Anthony Winkler Prins (1870)

Gepubliceerd op 11-01-2018

Apostrophe

betekenis & definitie

Apostrophe, een woord van Griekschen oorsprong, duidt een “uitlatingsteeken” aan, namelijk een haakje, dat naar de zijde der linkerhand geopend is en in het begin, het midden of het einde van een woord wordt geplaatst, om aan te wijzen, dat er een gedeelte van dat woord, doorgaans een klinker of een tweeklank, is weggelaten. Men schrijft, bijvoorbeeld, 't in plaats van het, eeuw'gen in plaats van eeuwigen, d’ondankb’ren in plaats van den ondankbaren enz. Zij wordt dus geplaatst bij eene apocope, syncope en aphaeresis (zie onder die woorden). De Grieksche taalkundigen hebben haar ingevoerd, en zij heeft zich vervolgens genesteld in de Latijnsche taal en eindelijk in de nieuwe Westersche talen, vooral in het Italiaansch en Fransch.

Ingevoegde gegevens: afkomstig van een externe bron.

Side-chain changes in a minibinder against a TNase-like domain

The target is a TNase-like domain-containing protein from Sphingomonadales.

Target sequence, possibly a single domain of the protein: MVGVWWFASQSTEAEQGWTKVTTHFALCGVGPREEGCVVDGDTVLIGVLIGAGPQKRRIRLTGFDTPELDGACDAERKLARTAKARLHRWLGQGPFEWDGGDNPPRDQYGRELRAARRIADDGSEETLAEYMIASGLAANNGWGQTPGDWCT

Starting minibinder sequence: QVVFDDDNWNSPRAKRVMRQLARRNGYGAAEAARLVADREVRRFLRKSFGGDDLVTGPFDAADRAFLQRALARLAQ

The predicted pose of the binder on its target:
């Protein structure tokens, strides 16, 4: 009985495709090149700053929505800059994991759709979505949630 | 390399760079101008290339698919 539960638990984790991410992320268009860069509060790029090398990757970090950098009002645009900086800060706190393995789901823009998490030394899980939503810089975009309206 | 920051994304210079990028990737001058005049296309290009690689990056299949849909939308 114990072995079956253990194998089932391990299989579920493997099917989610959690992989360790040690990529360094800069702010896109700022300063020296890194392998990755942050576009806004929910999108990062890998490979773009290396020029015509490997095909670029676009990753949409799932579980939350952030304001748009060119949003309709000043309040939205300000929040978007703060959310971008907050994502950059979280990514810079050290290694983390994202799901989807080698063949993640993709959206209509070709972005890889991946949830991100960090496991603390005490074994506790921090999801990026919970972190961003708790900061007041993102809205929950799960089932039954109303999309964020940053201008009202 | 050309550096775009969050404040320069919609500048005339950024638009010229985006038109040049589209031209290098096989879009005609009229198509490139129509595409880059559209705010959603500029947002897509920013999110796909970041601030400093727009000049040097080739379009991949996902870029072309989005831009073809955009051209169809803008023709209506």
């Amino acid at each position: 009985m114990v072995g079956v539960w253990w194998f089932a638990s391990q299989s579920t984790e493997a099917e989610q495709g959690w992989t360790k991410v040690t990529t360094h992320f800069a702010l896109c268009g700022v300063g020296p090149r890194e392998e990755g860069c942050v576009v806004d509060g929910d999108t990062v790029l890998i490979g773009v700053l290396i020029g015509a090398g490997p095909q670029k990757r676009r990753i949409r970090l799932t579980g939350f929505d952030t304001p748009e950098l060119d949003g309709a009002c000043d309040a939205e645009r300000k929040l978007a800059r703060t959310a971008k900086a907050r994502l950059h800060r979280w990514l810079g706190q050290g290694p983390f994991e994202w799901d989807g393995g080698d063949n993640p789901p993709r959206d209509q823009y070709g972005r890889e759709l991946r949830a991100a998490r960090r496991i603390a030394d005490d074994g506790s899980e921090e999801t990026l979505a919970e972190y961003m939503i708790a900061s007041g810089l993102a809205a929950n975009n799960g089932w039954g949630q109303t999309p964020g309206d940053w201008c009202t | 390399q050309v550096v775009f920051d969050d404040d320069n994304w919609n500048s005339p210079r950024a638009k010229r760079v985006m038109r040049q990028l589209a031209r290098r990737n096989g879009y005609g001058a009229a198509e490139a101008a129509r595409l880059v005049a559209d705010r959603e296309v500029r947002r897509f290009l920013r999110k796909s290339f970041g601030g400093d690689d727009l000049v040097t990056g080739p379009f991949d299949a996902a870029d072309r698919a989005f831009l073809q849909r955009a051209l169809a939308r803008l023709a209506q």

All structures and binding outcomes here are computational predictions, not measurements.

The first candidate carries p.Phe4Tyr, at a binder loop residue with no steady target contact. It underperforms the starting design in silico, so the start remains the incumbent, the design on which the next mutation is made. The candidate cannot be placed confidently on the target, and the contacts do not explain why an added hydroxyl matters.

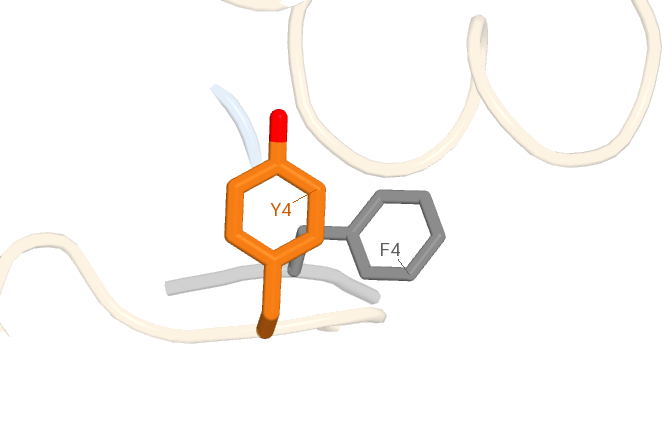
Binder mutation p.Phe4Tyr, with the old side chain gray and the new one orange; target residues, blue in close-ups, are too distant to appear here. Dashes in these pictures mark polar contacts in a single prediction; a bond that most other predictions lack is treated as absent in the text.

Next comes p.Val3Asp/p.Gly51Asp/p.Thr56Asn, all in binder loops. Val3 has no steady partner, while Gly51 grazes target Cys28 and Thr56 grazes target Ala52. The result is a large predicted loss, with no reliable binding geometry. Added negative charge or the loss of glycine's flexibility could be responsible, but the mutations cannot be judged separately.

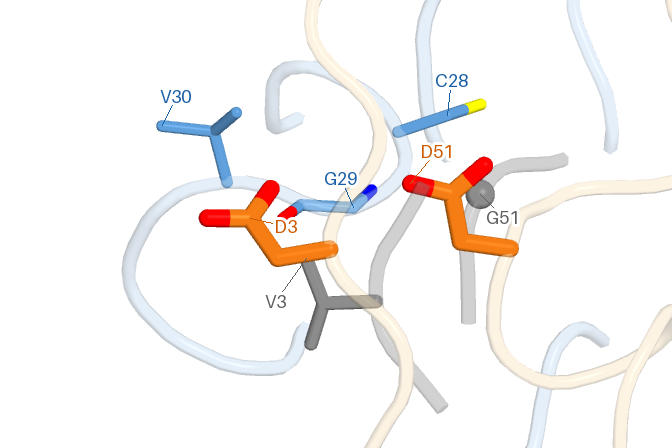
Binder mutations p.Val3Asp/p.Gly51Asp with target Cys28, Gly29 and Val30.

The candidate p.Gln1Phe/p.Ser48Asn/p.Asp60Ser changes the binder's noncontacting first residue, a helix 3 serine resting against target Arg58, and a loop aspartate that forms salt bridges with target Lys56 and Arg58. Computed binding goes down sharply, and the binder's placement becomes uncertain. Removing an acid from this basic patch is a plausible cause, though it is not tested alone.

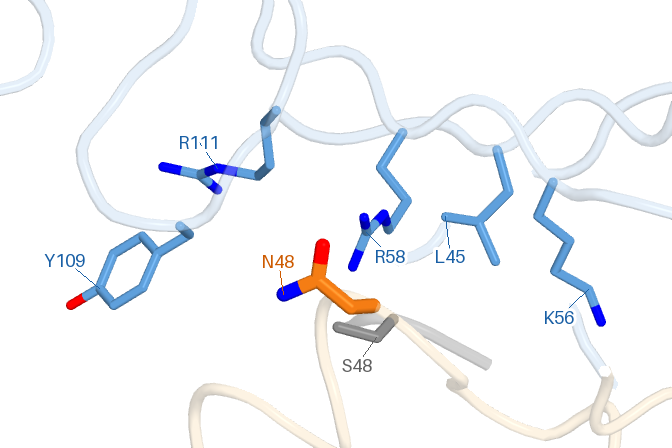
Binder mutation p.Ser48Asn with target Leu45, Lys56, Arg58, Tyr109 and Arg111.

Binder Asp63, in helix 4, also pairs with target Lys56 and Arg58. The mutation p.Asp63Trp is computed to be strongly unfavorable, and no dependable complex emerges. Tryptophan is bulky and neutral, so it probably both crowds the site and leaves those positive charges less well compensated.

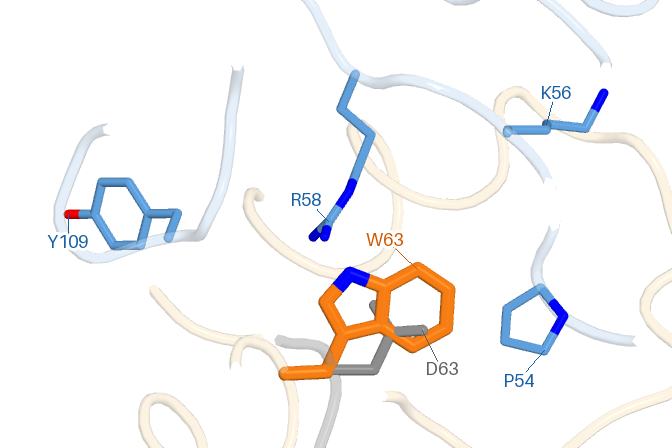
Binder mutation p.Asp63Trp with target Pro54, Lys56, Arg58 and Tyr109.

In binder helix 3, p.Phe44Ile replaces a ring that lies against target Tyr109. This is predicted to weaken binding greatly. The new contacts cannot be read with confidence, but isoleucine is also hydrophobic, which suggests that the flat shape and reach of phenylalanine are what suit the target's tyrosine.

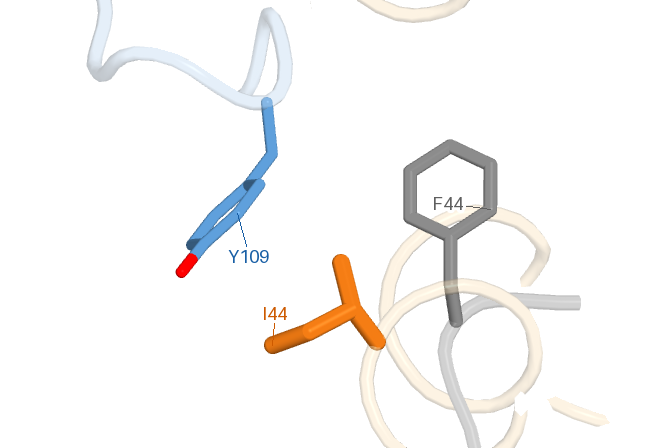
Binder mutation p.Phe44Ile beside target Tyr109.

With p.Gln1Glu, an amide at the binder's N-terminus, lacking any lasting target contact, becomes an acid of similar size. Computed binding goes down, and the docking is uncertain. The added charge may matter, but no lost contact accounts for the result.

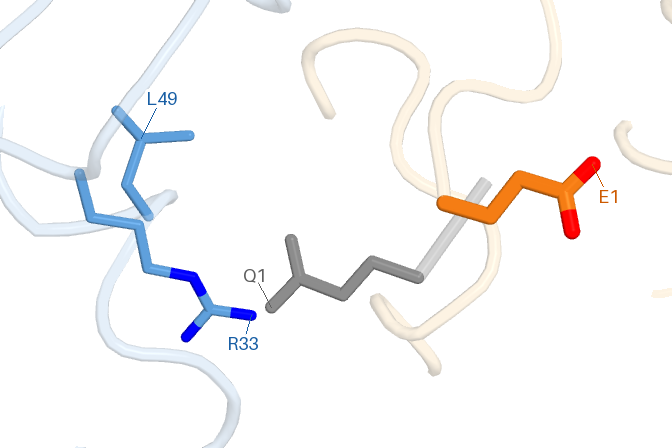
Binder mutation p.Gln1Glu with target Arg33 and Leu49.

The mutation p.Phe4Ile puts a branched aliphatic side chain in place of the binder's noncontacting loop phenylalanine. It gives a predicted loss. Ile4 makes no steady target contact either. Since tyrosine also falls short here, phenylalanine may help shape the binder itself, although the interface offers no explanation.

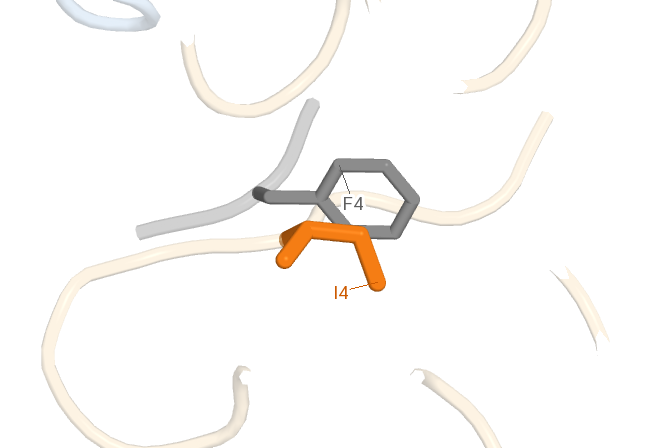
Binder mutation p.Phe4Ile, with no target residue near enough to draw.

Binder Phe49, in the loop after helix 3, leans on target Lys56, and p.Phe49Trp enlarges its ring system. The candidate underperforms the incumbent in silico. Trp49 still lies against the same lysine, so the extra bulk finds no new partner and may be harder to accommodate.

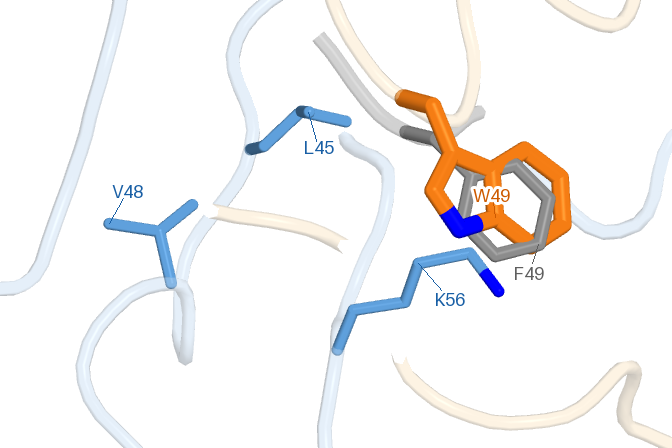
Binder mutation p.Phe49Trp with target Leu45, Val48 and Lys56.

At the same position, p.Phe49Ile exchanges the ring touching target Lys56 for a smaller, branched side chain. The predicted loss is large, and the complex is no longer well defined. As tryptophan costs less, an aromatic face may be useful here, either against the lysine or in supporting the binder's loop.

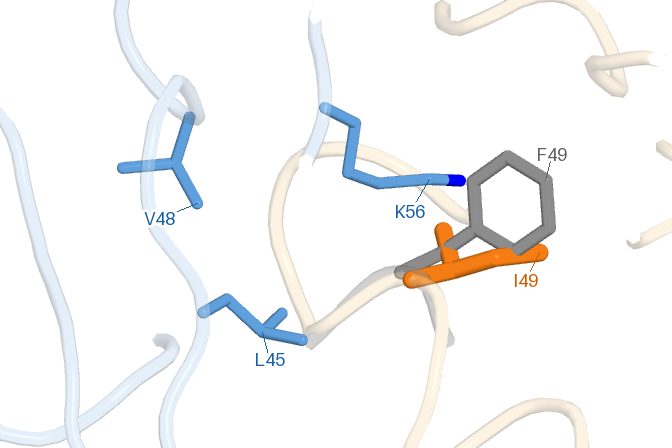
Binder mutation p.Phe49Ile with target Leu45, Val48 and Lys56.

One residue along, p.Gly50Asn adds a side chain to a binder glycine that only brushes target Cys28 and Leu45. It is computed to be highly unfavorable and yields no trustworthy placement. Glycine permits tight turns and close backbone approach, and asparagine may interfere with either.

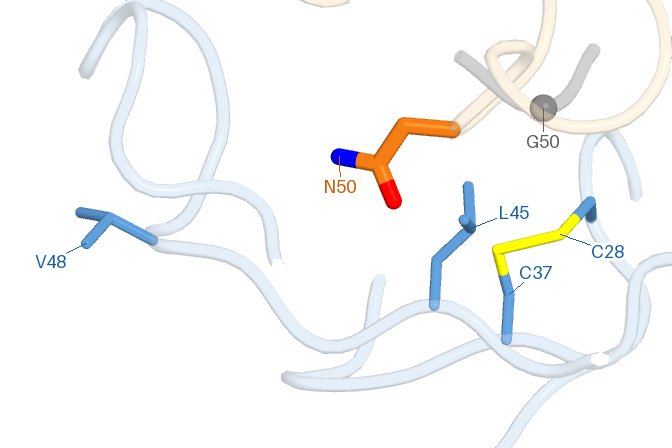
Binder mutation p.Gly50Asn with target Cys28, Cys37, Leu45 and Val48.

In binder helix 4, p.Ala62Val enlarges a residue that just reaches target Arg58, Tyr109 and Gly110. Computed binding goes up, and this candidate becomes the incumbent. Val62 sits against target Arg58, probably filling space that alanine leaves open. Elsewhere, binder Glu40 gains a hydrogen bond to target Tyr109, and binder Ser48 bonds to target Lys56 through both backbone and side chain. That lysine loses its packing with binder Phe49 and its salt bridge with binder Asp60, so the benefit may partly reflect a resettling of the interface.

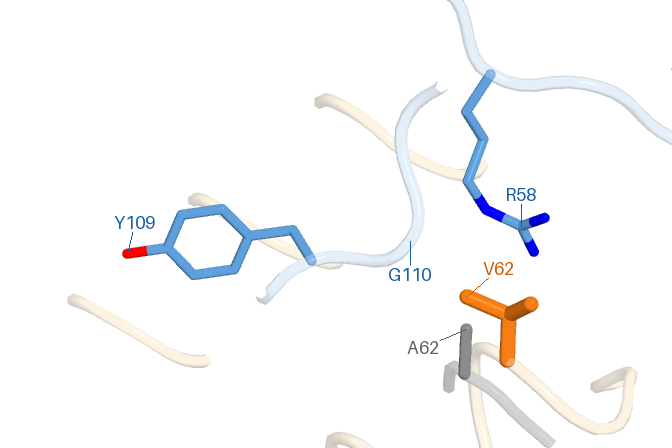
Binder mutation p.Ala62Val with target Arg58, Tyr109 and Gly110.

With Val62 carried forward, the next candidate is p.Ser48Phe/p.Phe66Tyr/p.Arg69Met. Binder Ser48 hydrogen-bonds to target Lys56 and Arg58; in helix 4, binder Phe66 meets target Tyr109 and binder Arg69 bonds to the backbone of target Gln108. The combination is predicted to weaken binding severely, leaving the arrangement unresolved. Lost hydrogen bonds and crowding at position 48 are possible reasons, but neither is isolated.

Ook noemt men apostrophe eene redekunstige figuur, namelijk zoodanige, waardoor een spreker zich afwendt van hen, tot wie zijne rede eigenlijk gerigt is, en anderen aanspreekt, bijvoorbeeld de aangeklaagden in plaats van de regters, levenlooze dingen in plaats van de hoorders, — eene figuur, waardoor de dramatische levendigheid der voorstelling ongemeen verhoogd wordt.